Source : http://www.newyorker.com/online/blogs/elements/2013/08/unumpentium-the-new-artificial-element.html
SUBMITTED BY: KIMBERLY VELASCO (8-AVOCADO)
-SHARYN RAMIREZ
Ununpentium, the Newest Element
Posted by Michael Lemonick
When the Russian chemist Dmitri Mendeleev published his periodic table of elements in 1869, there were just fifty-nine entries on it. The table grouped those elements—hydrogen, oxygen, and carbon, along with less familiar substances like osmium, rhodium, yttrium—according to their shared chemical properties and the weight of their atoms. The table also contained thirty-three empty spaces that implied that there were elements still to be discovered.
Illustration by Greg Robson/Pumbaa
What Mendeleev couldn’t have imagined was that scientists would one day begin creating elements not found naturally. Just a few days ago, the fabrication of one of the heaviest elements yet was confirmed by Swedish scientists working at the G.S.I. Helmholtz Center for Heavy Ion Research, in Darmstadt, Germany.
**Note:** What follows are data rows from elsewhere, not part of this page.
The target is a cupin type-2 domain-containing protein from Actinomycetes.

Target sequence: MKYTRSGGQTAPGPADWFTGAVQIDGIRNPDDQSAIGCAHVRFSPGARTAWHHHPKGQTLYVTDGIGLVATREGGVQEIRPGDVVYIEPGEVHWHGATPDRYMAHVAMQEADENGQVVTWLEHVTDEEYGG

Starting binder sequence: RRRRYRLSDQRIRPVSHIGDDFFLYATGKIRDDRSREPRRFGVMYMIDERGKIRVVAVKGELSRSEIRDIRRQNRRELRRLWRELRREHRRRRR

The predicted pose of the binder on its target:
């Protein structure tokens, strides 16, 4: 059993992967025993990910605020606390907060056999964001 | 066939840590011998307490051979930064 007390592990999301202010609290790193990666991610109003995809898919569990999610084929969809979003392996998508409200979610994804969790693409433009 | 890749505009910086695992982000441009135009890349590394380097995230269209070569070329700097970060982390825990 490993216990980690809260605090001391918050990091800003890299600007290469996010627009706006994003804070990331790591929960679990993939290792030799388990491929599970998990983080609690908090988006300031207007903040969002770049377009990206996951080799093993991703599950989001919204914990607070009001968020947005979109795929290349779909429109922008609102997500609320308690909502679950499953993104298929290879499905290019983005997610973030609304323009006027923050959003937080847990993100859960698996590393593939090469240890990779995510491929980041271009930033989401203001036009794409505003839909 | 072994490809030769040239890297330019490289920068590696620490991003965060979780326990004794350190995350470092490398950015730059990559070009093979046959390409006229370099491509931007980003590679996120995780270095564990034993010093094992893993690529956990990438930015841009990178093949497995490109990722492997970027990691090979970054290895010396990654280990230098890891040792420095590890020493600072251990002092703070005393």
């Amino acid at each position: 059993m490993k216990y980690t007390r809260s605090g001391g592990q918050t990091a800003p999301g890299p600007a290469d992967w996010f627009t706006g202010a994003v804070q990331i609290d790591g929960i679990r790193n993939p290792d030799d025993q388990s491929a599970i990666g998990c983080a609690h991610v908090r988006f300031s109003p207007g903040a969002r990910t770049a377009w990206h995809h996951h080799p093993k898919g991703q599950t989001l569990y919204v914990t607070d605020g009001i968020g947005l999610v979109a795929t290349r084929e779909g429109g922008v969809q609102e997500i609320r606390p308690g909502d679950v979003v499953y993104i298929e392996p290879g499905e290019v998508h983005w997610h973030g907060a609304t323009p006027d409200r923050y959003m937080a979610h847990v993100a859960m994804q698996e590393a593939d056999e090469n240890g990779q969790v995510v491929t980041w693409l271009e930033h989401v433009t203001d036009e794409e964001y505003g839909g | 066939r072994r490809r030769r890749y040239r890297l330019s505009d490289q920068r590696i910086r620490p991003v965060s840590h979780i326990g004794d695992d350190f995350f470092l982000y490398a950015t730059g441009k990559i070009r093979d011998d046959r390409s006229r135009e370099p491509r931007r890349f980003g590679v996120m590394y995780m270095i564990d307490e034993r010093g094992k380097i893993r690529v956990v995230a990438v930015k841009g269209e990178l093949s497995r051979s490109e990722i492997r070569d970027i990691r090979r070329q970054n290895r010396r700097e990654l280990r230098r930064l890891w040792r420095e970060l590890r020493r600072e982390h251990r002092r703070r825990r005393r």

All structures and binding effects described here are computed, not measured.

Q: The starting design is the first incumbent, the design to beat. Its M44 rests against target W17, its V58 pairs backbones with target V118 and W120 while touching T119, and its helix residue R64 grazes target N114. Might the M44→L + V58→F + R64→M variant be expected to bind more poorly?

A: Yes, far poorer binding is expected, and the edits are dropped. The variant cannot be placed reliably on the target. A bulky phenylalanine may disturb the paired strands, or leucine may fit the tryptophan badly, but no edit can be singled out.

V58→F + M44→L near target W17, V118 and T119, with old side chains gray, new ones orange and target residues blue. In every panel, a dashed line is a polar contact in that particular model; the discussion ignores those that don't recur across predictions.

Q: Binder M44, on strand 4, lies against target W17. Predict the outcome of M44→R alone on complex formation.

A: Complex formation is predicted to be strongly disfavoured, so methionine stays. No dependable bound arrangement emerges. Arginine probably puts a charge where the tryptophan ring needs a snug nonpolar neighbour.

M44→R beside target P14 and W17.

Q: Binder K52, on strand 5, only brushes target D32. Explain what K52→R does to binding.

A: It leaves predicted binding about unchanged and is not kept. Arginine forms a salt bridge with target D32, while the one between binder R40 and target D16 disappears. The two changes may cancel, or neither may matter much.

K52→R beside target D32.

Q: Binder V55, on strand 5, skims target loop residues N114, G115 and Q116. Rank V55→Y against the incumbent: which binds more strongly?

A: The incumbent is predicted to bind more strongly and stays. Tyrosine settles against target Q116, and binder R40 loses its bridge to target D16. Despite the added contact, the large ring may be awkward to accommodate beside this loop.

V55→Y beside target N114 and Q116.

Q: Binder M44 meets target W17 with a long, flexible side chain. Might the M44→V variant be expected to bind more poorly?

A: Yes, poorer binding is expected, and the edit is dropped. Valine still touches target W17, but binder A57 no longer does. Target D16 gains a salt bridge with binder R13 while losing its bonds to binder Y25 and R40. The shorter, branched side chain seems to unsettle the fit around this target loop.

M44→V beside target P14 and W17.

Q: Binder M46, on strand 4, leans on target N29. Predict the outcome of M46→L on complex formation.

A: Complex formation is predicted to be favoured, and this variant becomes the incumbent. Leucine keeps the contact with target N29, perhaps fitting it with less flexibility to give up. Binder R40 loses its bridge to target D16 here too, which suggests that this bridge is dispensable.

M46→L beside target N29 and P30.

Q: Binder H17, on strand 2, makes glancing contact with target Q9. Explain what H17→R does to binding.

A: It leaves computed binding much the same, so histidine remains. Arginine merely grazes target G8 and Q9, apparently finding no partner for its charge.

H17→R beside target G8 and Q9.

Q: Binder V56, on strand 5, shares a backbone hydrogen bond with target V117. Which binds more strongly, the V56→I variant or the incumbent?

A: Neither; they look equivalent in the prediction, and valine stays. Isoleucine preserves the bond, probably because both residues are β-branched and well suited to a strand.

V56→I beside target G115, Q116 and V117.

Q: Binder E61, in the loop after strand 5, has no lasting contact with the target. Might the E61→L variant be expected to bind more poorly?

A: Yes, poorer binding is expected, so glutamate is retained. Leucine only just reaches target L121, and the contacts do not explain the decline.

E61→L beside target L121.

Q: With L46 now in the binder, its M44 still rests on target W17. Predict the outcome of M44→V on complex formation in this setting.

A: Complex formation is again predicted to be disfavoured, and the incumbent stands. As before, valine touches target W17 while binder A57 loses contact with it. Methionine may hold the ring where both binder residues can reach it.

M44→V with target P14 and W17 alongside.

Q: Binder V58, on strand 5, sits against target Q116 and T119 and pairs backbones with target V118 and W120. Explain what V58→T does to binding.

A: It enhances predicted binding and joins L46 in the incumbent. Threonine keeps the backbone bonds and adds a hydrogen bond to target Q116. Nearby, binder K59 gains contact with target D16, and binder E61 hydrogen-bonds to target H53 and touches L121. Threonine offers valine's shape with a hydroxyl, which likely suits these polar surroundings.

Its provisional name is ununpentium.
What makes an element distinct is the number of protons it has in its nucleus: hydrogen has one proton, helium has two, and on up the periodic table to uranium, which has ninety-two. Creating new elements began with physicists bombarding existing ones with other particles; as the nuclei careened around they would sometimes smash together and form atoms with more than ninety-two protons. First came neptunium, in 1940, with ninety-three protons, then plutonium, with ninety-four (which, it turns out, does exist in trace quantities in nature). In the years since, scientists continued creating heavier and generally more unstable atoms. Ununpentium element has a hundred and fifteen protons. (It’s name means “one-one-five.”)
A few artificial elements have important practical applications. Plutonium can be used in nuclear weapons; it’s also the fuel for some nuclear reactors and has been used to power space probes, including Voyager 1 and 2. Ununpentium has no practical uses yet. It’s so unstable that it doesn’t stay around long enough to make anything out of it. Almost immediately after the Swedish scientists created it by smashing twenty-proton calcium nuclei into ninety-five-proton americium nuclei at high speed, the ununpentium decayed into element 113—ununtrium—which itself decayed into lighter elements. Its half-life was found to be only a hundred and seventy-three milliseconds. But the decay chain, plus the X-rays and gamma rays the short-lived nuclei spat out in their death throes, convinced the physicists that the one that got away was indeed element 115.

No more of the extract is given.